Who Are THEY, Anyway?
For some reason I drive my kids to school. I'm not sure why I do it - the school bus stop is only a short walk up the street. Yet I drive them in each day regardless of the weather conditions. Maybe it provides and incentive for this work-from-home dad to get out of bed in the morning, when sleeping late is always so tempting. Or maybe it's because it allows us a few minutes each day to actually have a conversation without a TV or an iPod jamming the signal.
At any rate, after I dropped them off this morning I turned on the radio and heard someone (it could have been an ad) say the following: "They say it's not bragging if it's true". I thought about that for a minute before deciding that "THEY" - whoever they are - have it all wrong. I say "If it's true it's bragging, and if it's false it's bullsh**".
Having reached that conclusion, I then set out to compile a list of other things that "THEY" say, along with my responses. Here's what I've come up with so far:
- THEY SAY "You get what you pay for". I SAY "This is why I don't go to tag sales".
- THEY SAY "You can't judge a book by its cover". I SAY "At a minimum you have to read the front inside flap".
- THEY SAY "Either you're in, or you're out". I SAY "In terms of the postseason, the Red Sox are in and the Yankees are out" (yes, I'm a Red Sox fan).
- THEY SAY "Lightning never strikes twice". I SAY "Wrong. How else can you explain Manny Ramirez's hair?".
- THEY SAY "It ain't over 'till the fat lady sings". I SAY "She's singing now for the Yankees - their season and their ballpark".
- THEY SAY "Too much of anything is bad for you". I SAY "Wrong. You can never have too much pitching".
- THEY SAY "If you're not part of the solution, you're part of the problem". I SAY "After 3 weeks we still don't know where Matt Cassel fits into this equation".
- THEY SAY "Men are from Mars, women are from Venus". I SAY "Hmmm, I wonder where THEY think babies come from".
- THEY SAY "If it sounds too good to be true, it probably is". I SAY "Okay, they got this one right".
- THEY SAY "You can't teach an old dog new tricks". I SAY "Yet another reason not to vote for McCain".
- THEY SAY "Make love, not war". I SAY "That's a much better military policy than don't ask, don't tell".
- THEY SAY "A rolling stone gathers no moss". I SAY "THEY haven't seen recent photos of Mick and Keith".
- Speaking of the Stones - THEY SAY "You can't always get what you want". I SAY "If you believe the ads, Viagra goes a long way toward solving that problem".
- THEY SAY "If you can't be with the one you love, love the one you're with". I SAY "just make sure you've lined up a good divorce attorney".
- THEY SAY "Jeremiah was a bullfrog". I SAY "Either I missed the metaphor, or THEY had a bit too much of that mighty fine wine".

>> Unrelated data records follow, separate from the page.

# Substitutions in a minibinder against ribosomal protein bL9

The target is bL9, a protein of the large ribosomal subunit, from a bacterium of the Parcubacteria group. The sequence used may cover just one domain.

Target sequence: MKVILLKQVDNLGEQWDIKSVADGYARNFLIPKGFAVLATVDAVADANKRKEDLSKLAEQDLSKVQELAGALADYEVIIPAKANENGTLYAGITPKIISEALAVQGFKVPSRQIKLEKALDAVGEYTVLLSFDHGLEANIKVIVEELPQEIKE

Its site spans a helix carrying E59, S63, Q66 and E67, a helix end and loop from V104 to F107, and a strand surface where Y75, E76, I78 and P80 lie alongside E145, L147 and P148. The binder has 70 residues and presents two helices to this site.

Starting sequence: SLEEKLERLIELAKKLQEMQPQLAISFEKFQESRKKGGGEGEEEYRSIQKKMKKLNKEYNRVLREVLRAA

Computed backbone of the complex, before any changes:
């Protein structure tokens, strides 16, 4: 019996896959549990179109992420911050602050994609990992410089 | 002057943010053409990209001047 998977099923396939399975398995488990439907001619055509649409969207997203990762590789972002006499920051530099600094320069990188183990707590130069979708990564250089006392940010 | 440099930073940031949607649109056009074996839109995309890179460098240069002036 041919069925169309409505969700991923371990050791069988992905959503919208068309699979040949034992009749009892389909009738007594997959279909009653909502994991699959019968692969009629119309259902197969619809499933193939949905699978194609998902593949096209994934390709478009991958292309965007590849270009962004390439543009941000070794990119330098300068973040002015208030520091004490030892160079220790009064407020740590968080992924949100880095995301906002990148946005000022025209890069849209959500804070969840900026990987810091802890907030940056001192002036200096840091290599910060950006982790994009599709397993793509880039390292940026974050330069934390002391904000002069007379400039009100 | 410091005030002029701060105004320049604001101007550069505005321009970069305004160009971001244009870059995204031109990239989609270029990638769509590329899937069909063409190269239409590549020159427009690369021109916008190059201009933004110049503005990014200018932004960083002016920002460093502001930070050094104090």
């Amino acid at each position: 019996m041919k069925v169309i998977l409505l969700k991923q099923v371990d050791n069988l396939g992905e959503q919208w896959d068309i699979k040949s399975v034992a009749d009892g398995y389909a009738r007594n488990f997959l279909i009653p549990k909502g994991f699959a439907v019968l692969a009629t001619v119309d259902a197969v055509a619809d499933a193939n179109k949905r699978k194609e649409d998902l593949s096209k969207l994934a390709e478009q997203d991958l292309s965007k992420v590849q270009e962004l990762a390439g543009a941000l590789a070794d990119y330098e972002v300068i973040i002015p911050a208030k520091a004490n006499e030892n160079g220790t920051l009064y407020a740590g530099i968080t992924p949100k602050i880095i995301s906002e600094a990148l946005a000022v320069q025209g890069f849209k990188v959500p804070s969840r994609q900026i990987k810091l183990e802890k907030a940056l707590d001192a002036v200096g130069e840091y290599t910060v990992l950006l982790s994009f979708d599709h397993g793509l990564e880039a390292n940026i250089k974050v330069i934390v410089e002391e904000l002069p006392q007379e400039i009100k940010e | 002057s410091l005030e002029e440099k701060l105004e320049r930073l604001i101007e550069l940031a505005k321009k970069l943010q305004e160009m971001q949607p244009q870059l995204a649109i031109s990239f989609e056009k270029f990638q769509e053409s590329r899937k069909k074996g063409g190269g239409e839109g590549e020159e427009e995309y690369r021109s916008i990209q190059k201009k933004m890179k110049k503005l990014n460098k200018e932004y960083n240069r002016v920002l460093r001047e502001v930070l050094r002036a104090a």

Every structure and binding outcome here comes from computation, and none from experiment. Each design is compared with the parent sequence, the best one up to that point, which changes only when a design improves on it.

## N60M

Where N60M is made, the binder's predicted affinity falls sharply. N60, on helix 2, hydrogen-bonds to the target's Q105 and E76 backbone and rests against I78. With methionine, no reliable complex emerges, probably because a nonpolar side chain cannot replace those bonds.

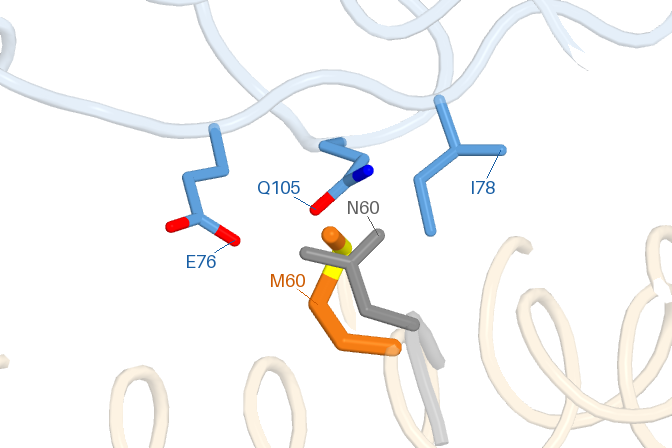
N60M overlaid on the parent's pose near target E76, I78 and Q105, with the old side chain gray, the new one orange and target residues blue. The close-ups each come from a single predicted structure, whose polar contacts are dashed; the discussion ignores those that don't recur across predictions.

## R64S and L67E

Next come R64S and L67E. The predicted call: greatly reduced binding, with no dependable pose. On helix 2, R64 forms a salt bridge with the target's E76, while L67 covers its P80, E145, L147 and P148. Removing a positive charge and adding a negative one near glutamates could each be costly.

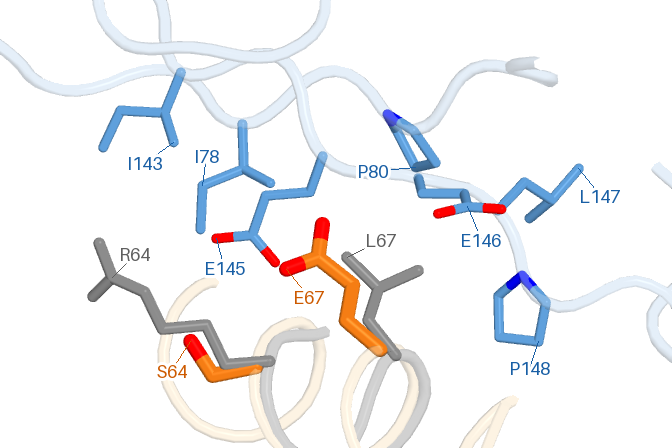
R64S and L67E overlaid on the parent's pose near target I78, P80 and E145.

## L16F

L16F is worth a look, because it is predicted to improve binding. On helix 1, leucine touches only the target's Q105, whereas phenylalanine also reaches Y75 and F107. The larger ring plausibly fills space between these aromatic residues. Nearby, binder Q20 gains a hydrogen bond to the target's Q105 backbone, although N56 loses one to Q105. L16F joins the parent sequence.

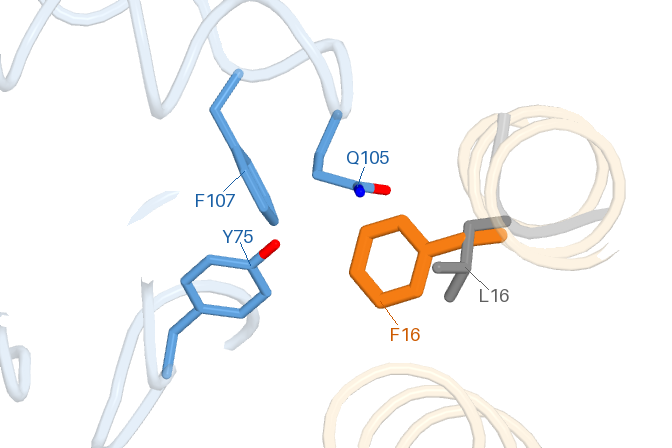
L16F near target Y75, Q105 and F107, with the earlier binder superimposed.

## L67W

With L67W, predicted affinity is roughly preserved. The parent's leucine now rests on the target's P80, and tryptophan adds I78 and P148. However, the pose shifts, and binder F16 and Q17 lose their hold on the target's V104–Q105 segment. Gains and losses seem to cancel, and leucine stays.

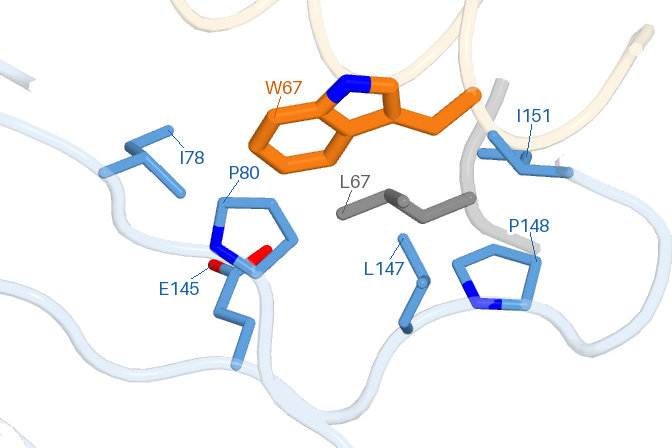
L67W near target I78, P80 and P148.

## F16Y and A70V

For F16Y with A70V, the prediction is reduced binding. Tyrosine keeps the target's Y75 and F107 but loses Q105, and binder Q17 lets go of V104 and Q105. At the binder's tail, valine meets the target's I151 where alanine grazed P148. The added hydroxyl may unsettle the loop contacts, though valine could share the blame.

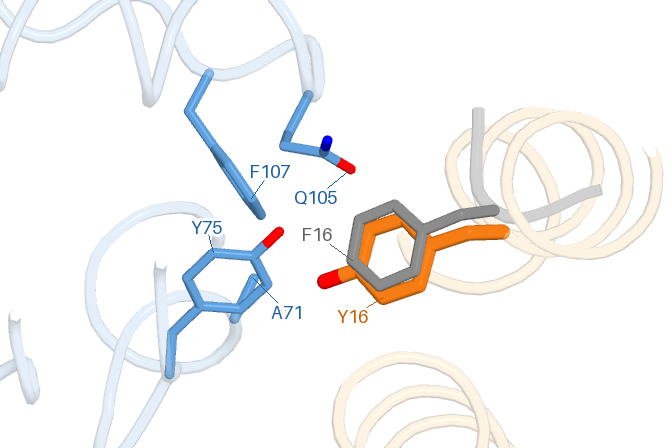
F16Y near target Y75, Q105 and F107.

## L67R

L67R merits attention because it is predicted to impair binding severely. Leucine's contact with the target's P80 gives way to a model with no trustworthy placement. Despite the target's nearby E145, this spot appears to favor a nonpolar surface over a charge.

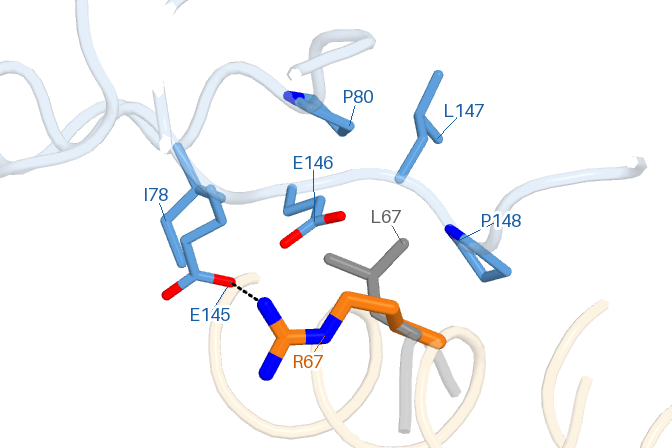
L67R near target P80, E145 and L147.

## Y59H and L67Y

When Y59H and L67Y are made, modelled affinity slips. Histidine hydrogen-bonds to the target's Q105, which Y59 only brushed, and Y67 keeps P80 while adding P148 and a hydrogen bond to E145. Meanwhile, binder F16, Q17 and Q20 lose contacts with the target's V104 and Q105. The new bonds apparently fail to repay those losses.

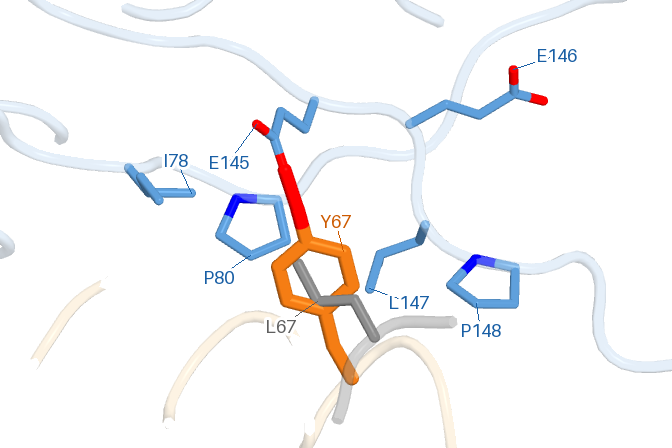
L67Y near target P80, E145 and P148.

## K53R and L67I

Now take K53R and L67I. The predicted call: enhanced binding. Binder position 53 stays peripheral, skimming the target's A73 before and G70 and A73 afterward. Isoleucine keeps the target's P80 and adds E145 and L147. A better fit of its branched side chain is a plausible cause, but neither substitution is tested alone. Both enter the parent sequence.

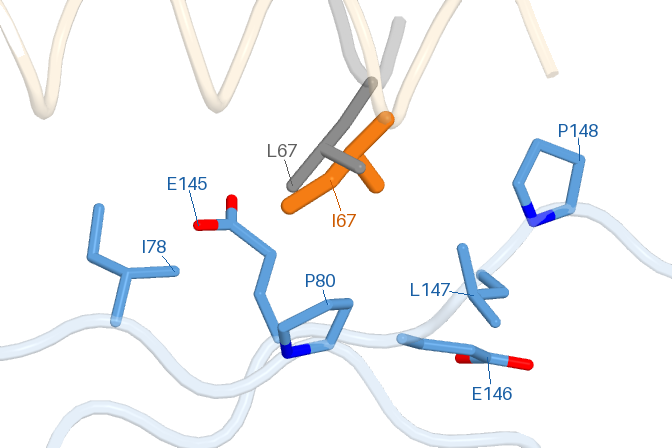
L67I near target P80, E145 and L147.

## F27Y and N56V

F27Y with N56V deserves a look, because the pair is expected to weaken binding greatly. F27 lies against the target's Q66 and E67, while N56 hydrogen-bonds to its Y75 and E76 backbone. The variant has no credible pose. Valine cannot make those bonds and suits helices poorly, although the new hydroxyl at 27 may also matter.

- THEY SAY "In-a-gadda-da-vida". I SAY "Those are lyrics only a 60's-era rock-n-roll drummer can truly appreciate".
Okay, so that's my list. If you can think up any good ones, send them to me and I'll start compiling a new list to be published sometime next year. Anyway, that's enough of this silly stuff. I have to go pick-up the kids at school now.